What you will do:
In your copy, leave out the pictures and output only the lines from the one holding "Designer: Predicted binding" through the end of the data below, exactly.

── Data

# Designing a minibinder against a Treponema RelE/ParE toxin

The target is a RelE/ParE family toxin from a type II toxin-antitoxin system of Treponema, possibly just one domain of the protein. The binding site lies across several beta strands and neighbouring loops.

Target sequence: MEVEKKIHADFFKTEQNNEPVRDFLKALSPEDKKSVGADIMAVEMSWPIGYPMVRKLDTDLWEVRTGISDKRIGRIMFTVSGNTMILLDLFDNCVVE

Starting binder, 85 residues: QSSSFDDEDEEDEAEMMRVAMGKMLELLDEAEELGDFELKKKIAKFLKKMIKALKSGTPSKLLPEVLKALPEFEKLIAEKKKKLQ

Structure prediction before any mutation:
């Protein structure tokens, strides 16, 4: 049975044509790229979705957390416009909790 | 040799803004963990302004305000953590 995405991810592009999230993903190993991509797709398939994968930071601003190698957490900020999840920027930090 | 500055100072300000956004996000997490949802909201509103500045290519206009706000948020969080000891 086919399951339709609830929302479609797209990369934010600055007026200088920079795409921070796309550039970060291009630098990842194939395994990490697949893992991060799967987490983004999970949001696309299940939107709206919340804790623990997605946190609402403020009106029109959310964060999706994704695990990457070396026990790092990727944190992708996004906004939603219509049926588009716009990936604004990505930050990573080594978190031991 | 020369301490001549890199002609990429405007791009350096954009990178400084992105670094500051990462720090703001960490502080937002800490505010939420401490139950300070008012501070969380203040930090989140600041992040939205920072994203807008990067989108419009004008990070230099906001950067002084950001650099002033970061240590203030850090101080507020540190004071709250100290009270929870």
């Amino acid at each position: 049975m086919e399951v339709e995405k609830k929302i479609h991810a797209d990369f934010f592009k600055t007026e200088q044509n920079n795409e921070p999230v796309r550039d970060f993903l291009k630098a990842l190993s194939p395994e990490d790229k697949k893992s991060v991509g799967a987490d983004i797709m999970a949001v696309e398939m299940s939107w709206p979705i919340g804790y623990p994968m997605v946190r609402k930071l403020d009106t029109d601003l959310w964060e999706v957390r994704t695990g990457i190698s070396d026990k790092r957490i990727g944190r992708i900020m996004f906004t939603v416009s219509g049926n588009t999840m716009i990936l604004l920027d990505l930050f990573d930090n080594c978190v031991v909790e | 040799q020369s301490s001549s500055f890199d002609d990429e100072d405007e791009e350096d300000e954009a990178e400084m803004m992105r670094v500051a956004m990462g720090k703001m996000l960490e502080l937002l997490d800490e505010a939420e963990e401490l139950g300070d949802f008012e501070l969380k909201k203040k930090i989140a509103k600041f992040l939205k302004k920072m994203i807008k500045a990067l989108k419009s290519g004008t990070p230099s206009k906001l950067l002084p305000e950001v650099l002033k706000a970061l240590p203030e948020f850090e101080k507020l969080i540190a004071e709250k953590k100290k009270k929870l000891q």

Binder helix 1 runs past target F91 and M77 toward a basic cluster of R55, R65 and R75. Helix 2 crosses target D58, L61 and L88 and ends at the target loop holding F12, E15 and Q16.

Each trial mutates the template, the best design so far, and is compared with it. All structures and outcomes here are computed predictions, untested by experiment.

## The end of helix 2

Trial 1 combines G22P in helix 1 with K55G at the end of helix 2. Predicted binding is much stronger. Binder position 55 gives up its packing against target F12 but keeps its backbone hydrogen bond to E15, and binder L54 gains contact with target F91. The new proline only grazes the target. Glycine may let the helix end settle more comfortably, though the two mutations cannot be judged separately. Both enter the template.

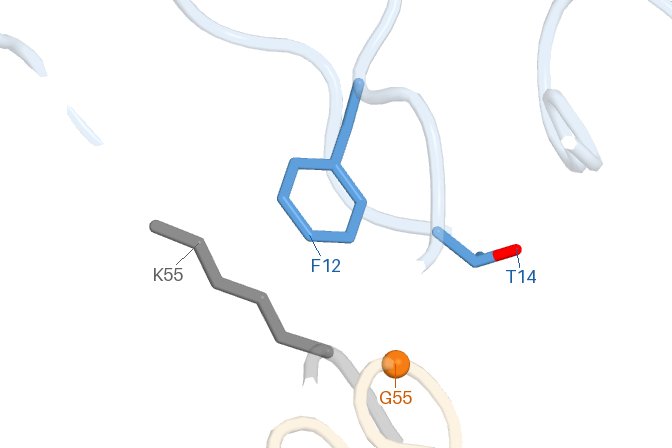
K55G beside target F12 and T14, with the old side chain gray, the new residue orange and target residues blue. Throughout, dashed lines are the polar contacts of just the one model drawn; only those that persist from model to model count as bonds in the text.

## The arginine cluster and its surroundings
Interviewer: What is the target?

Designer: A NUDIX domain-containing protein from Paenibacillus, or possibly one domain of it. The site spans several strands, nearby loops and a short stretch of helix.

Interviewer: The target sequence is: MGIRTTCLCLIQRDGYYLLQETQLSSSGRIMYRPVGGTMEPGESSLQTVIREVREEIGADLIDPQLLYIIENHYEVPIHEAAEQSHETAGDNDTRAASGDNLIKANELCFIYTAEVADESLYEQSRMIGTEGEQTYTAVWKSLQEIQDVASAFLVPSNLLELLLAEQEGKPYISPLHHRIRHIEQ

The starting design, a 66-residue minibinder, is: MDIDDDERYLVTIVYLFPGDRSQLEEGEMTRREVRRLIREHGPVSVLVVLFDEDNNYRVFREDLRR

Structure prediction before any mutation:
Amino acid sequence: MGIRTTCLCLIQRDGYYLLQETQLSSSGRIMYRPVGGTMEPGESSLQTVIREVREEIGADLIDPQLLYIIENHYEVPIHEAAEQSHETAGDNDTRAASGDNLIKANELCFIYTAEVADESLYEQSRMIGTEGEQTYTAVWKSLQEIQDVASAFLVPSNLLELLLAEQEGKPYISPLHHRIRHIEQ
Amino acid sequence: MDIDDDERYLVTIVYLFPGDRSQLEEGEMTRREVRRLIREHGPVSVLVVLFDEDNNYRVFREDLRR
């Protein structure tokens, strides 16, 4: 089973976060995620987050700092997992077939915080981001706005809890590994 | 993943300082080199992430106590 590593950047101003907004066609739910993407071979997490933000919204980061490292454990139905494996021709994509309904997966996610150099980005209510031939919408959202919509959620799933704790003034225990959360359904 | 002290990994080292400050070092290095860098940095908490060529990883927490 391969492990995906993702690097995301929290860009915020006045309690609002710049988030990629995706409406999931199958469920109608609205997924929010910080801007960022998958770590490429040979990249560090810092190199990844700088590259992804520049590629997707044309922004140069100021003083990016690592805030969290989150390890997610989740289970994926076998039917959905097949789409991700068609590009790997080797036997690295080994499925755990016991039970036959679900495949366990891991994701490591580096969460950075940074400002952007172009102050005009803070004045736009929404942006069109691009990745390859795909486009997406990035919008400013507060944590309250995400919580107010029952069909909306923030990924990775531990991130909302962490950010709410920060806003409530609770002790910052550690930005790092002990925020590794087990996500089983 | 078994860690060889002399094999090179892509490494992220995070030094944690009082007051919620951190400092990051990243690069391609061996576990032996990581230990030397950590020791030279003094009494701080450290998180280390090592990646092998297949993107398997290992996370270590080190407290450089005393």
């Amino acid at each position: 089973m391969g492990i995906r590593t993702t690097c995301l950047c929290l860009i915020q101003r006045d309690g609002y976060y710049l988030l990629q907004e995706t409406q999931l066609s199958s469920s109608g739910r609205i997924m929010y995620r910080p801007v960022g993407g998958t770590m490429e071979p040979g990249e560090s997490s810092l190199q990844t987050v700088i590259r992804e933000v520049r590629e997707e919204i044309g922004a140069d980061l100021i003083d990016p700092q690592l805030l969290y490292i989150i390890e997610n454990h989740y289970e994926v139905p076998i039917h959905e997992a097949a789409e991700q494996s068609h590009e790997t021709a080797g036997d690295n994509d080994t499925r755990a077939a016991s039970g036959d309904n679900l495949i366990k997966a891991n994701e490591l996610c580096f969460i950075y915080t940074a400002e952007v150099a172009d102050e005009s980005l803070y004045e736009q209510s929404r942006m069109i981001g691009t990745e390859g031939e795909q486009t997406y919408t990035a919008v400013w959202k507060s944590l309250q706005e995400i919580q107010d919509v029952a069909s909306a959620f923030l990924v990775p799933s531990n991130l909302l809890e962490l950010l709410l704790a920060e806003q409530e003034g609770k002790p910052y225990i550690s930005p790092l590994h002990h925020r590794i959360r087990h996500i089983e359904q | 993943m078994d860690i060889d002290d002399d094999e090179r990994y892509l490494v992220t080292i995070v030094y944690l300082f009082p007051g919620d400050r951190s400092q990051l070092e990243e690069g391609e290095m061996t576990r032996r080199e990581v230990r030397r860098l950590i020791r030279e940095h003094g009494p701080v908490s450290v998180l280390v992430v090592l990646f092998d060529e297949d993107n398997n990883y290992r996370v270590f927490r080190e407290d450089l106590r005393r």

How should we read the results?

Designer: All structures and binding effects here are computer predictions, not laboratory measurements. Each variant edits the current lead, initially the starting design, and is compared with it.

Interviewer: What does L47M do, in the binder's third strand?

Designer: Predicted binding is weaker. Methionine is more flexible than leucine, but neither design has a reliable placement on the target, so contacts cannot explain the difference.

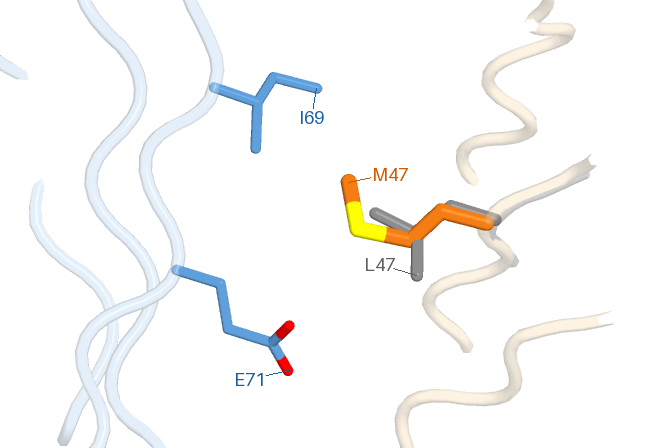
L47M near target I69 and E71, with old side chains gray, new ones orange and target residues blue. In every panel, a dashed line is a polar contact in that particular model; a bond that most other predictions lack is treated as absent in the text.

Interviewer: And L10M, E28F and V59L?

────

Expected answer:
Designer: Predicted binding is weaker. Methionine is more flexible than leucine, but neither design has a reliable placement on the target, so contacts cannot explain the difference.

L47M near target I69 and E71, with old side chains gray, new ones orange and target residues blue. In every panel, a dashed line is a polar contact in that particular model; a bond that most other predictions lack is treated as absent in the text.

Interviewer: And L10M, E28F and V59L?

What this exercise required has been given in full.